I have always been skeptic of war films; they are usually one sided and fail to take you inside the thoughts of the nation(s). I mean how can you sum up the paradoxical rational of man killing man in less that 2 hours?
Did “Turtles can fly” manage to that? I don’t know why I don’t even see this movie as a war film. Yes, the setting is a Kurdish refugee camp just near the Turkish border, yes the story does start just before the American invasion, yes in almost every scene we see mines, guns, and tanks; but the story could have been just as poignant without these memorabilia.
The story slowly drags you into the reality of the world of 3 orphan kids who are forced to make decisions most adults in your world and mine are too spoiled to even reflect upon.
First you have ‘Satellite’, the leader of the orphans in the camps who won my admiration for his genuine fatherly concern for the kids living on the edge of death (mine field), use of sense of humor, his hope, his heroism, his energy, and most of all for his affection towards Agrin.

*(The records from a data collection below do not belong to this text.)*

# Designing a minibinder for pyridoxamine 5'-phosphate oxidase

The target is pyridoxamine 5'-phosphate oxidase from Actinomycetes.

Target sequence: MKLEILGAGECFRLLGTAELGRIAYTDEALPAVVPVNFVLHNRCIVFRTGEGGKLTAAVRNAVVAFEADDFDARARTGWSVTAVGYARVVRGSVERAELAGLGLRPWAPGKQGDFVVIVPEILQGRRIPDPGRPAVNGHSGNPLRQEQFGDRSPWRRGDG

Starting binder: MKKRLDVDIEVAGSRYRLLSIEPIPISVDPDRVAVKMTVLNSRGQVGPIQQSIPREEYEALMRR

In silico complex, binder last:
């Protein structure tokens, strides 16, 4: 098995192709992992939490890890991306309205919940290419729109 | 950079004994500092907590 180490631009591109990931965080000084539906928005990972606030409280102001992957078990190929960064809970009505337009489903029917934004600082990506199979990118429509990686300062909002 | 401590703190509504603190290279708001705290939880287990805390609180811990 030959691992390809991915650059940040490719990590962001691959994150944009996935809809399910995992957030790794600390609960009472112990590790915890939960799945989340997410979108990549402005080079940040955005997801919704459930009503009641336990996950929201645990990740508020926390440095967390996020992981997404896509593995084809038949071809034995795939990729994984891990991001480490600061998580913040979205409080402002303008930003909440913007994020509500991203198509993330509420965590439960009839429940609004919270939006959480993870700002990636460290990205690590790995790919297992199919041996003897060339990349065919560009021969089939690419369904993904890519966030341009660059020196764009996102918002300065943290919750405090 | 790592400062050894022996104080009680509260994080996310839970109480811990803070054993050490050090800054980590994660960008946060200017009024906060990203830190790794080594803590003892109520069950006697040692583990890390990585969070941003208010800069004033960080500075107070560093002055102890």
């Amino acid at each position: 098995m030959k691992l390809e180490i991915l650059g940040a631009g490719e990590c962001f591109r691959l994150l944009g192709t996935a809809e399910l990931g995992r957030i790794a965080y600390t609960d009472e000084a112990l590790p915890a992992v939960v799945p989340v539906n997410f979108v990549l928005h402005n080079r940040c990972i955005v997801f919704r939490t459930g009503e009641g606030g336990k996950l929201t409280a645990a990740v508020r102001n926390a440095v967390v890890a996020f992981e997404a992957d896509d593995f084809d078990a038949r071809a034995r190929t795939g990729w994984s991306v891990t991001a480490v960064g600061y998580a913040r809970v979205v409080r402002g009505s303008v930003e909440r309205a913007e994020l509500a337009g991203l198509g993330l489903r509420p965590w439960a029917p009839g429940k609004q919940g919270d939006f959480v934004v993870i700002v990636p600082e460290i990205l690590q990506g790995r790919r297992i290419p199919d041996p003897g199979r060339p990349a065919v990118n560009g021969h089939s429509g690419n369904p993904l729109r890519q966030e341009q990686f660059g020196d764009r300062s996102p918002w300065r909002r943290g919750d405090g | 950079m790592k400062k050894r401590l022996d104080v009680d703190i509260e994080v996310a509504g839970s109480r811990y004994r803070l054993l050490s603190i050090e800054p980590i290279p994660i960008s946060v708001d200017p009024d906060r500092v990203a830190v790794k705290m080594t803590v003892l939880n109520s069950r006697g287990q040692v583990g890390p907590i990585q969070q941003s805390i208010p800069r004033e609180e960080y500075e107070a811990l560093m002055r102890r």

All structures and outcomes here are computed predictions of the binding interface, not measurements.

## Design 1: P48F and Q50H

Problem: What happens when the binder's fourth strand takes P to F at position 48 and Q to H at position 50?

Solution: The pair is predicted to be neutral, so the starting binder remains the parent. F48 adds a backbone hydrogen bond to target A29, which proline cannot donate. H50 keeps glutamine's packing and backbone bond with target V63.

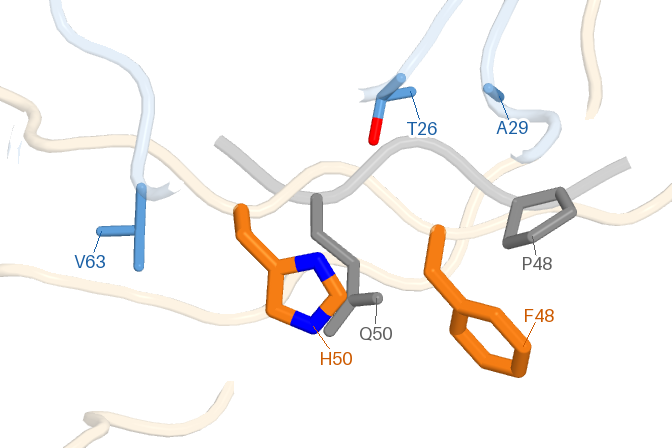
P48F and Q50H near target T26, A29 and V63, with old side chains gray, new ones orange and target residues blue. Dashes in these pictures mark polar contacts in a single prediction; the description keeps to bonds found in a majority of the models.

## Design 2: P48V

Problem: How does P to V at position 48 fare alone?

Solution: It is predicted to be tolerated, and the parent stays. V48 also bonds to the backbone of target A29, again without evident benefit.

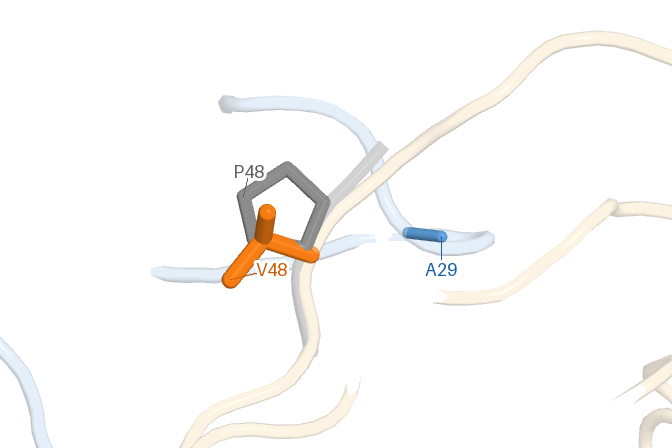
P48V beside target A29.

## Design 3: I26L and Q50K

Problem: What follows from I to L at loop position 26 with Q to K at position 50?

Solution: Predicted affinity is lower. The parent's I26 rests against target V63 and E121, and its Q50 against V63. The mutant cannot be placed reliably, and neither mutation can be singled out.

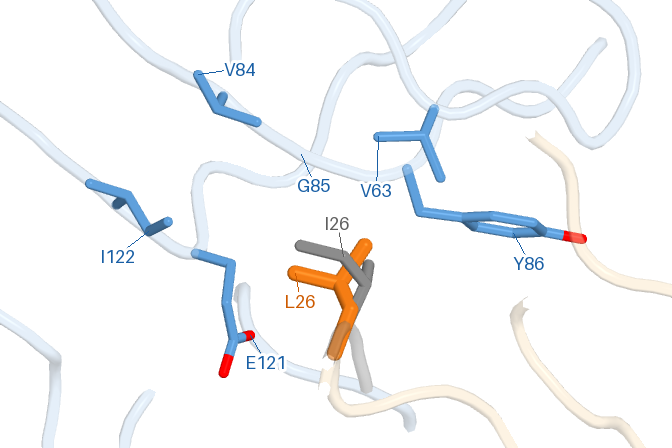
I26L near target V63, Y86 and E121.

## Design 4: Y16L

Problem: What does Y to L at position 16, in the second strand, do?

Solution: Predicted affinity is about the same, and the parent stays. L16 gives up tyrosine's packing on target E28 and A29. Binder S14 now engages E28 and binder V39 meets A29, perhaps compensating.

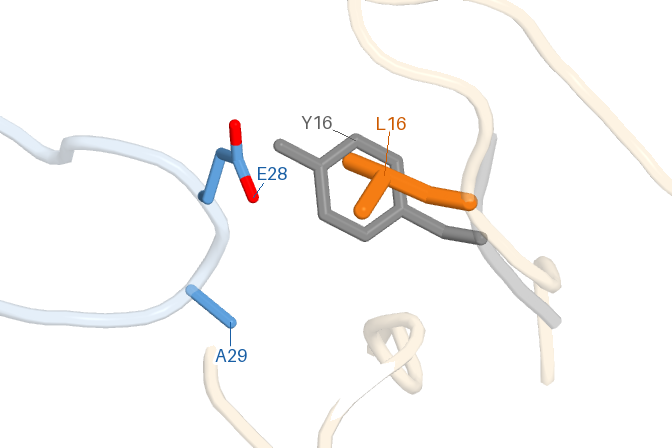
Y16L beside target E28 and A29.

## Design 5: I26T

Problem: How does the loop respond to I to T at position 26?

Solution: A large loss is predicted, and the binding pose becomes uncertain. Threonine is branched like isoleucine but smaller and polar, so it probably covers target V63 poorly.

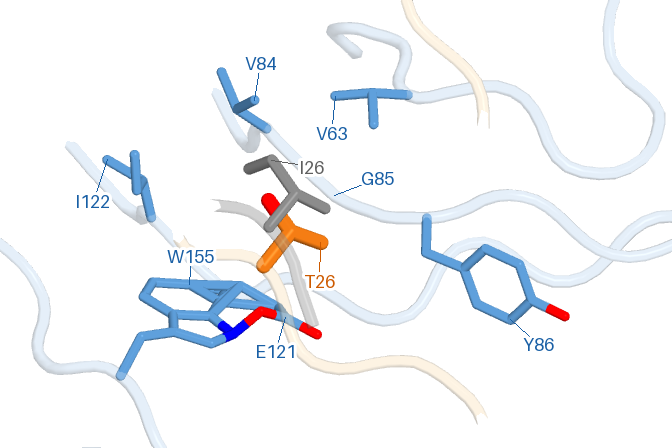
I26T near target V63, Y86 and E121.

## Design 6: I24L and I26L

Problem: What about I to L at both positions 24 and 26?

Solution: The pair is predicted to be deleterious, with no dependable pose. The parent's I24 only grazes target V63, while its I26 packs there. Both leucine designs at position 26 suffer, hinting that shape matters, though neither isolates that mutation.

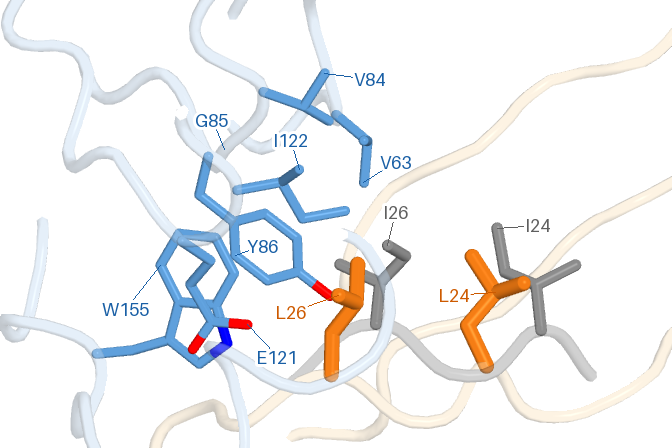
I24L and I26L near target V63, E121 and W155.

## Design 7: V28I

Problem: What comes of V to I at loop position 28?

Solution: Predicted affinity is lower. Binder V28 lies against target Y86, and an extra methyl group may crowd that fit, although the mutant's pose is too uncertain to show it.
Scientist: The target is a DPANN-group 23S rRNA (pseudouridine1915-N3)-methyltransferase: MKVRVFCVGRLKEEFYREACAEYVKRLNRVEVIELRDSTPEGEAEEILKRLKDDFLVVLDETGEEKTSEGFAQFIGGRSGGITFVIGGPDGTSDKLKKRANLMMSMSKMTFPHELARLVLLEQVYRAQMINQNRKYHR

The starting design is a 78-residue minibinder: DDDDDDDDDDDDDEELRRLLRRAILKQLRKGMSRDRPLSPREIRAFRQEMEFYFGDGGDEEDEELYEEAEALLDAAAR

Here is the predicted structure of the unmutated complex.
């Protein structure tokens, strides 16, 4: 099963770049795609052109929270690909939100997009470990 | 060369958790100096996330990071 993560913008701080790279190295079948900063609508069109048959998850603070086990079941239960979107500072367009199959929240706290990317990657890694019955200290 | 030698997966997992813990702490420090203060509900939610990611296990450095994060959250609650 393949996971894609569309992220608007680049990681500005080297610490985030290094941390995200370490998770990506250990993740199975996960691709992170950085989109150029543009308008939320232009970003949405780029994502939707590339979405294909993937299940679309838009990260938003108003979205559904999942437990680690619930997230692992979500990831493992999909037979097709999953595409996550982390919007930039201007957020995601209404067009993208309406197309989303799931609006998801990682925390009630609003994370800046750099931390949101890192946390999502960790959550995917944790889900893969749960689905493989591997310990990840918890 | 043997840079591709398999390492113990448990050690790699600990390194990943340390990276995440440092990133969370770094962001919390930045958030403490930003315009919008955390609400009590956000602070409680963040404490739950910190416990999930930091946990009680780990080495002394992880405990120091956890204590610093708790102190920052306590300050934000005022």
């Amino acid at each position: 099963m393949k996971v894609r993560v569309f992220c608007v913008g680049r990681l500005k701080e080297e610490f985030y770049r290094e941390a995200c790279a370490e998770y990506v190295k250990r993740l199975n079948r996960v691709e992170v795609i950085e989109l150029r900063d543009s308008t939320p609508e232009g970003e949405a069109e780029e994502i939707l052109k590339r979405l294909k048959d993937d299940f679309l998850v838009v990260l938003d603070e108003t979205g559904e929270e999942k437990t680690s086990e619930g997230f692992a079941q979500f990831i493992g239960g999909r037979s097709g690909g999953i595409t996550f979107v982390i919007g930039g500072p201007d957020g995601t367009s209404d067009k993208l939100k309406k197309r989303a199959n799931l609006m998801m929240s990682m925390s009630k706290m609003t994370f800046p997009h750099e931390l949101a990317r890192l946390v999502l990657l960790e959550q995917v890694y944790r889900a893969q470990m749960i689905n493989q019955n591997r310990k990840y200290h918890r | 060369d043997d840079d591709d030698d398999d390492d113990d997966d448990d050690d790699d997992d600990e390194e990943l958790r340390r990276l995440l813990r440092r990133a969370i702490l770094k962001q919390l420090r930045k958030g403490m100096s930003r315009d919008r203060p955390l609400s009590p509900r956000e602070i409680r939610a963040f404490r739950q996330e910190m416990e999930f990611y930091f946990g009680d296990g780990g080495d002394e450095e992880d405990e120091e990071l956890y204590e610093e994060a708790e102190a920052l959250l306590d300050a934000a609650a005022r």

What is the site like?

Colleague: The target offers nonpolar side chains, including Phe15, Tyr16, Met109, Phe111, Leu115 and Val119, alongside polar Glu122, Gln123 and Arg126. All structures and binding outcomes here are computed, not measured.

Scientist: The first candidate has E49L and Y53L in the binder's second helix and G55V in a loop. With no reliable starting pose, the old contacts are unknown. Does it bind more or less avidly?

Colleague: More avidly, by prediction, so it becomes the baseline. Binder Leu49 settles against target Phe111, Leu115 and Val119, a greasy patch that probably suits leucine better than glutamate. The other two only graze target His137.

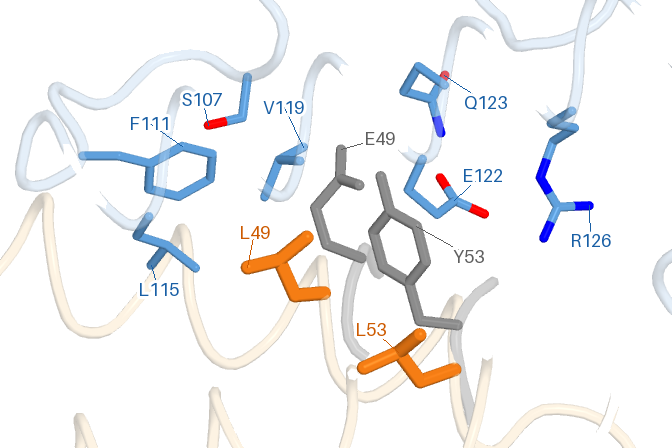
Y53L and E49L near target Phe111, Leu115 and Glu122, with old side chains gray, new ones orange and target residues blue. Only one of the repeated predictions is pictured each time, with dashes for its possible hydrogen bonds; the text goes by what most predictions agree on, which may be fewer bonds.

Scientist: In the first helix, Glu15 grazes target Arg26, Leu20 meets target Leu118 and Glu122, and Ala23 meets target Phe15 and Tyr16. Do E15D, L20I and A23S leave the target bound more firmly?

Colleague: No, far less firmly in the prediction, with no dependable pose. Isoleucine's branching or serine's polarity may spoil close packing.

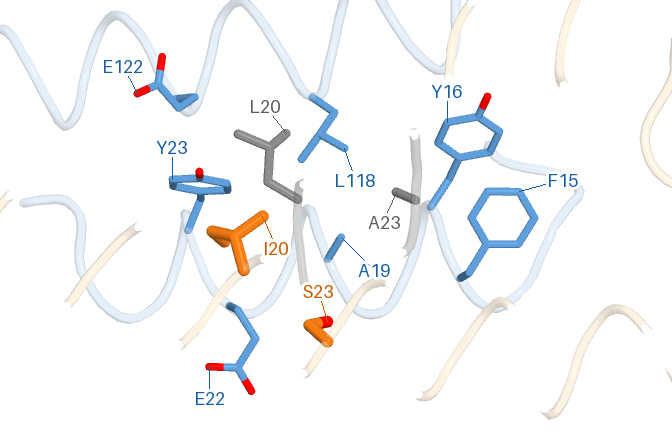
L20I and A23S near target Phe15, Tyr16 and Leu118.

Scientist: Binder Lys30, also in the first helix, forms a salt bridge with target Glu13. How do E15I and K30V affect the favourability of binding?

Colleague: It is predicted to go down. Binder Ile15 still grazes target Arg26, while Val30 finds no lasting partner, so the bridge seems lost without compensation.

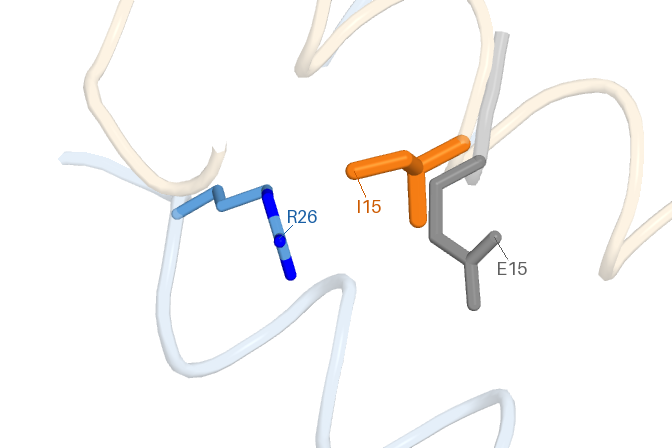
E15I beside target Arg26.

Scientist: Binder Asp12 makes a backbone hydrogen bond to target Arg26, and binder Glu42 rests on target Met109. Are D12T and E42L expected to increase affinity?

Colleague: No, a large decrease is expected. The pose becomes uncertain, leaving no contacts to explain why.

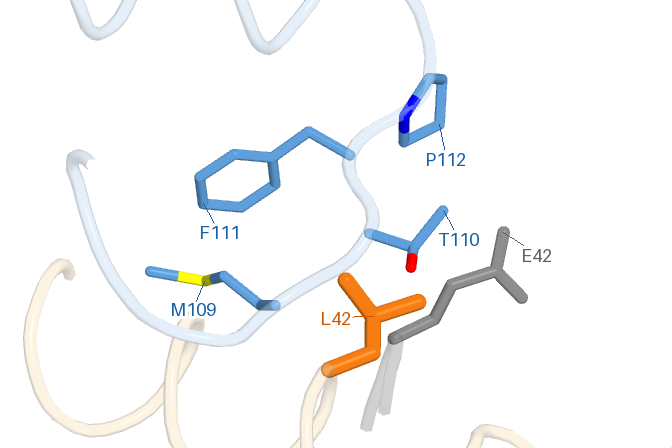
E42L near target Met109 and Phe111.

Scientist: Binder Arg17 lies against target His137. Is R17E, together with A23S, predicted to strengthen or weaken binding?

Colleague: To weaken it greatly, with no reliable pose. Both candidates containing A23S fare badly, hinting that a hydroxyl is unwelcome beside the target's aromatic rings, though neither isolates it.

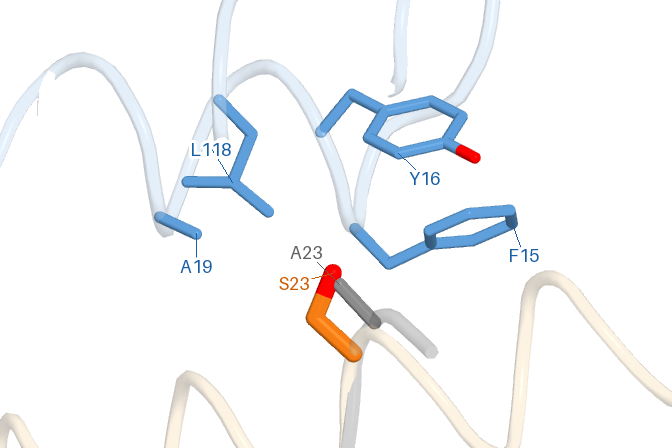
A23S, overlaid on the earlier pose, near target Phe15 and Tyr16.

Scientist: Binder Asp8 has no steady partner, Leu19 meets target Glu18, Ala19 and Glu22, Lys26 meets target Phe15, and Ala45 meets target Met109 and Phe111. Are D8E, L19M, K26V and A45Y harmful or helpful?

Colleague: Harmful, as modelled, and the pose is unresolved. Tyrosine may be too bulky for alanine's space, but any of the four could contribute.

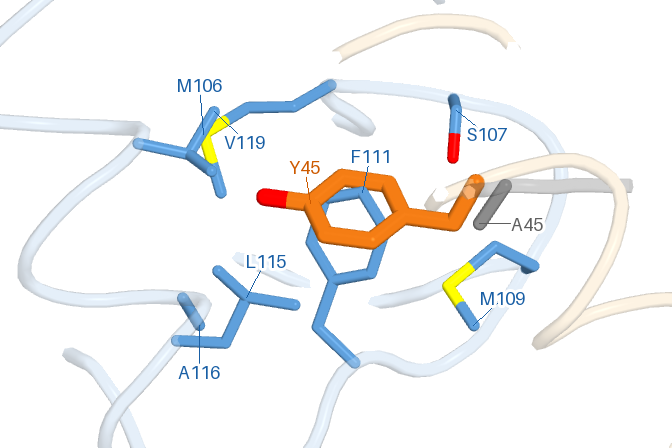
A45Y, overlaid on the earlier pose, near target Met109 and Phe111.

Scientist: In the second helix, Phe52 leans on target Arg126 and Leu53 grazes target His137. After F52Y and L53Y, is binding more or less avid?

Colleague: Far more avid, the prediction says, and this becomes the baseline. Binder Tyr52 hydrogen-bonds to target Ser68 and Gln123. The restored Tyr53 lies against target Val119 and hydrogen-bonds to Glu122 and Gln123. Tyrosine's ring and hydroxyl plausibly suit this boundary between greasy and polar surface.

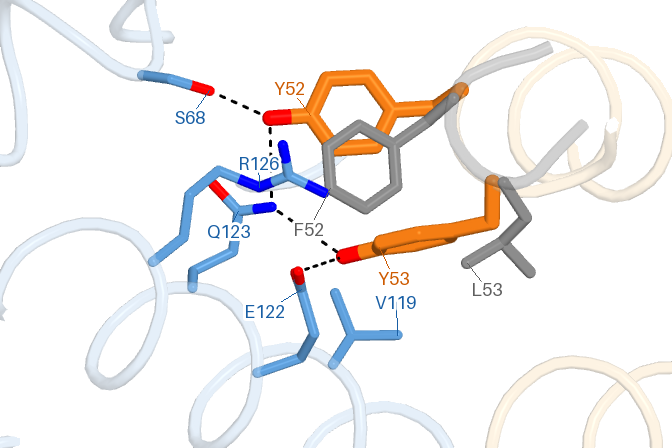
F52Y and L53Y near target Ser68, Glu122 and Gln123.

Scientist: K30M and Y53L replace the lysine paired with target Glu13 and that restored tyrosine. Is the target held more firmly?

Then there is Henkov who had lost his both his arms and is said to have the ability to foretell the future. He has come to accept the reality of the agony he and his family has gone through and does not seem to hold any grudges against anyone or life. His main concern is to protect their little toddler and try to get his sister to accept him. He tells her, “You won’t be able to sleep unless you learn to like the child.”
And then there’s Agrin, Henkov’s 13 year-old sister. Getting to know her was painful and slow. We first join her trauma when she wants to get a rope for her blind toddler ‘brother’. She then takes us to her dream, dreams of jumping of a cliff, dreams of setting herself on fire, dreams of ending her agony in the least painful and fastest way possible. She doesn’t say much throughout the film but her blank stares leaves you wondering, wondering why she can’t have the same hope as Satellite or come to terms with reality like Henkov; why she holds a grudge against the toddler. Why? She painfully lets you into her world that has left her traumatized and into the night her village was attacked, her parents killed, and she was savagely raped in a river while her helpless brother watched. The rope she got at the beginning of the film brings her agony to an end as she uses it drown her ‘bastard’ son. Suicide was the only way out of the reality she was handed down with.
Things I still reflect upon:
1. Why is the film called Turtles Can Fly? Agrin’s son says, “I want to put my turtles in the water”; later on his mother drowns him in the water, but I fail to understand the symbolism.
2. What did Henkov’s ability to foretell the future symbolize? At the beginning of the film someone says “It’s [the news on TV] all lies, they lie to fill their pocket.” Maybe Henkov is the reliable source of the truth as oppose to the propaganda the satellites dishes he sets up broadcasts?
3. What did the red fish symbolize?
4. What significant event happened 175 days after the fall of Saddam?
Favorite lines from the film:
That boy is very important. He makes predictions. These days money is in the news.
“Hey, Effendi! Hey Mr.! Are you fine? Do you want us to start a war?” Joked by a one-legged orphan mine sweeper as he laughs and brings up his only leg to pretend to shoot at the Turkish border soldier.
-Why don’t you speak properly?’
-There’s money in ”hello” these days. If I don’t say hello, no one answers back. Do you see these boys? They don’t know you’re Kurd. They think you’re a foreigner. The Americans are coming. Learn ”OKs” and all will be fine.
When Satellite describe the bullet casing necklace he buys for Agrin as “It’s international” with a grin on his face.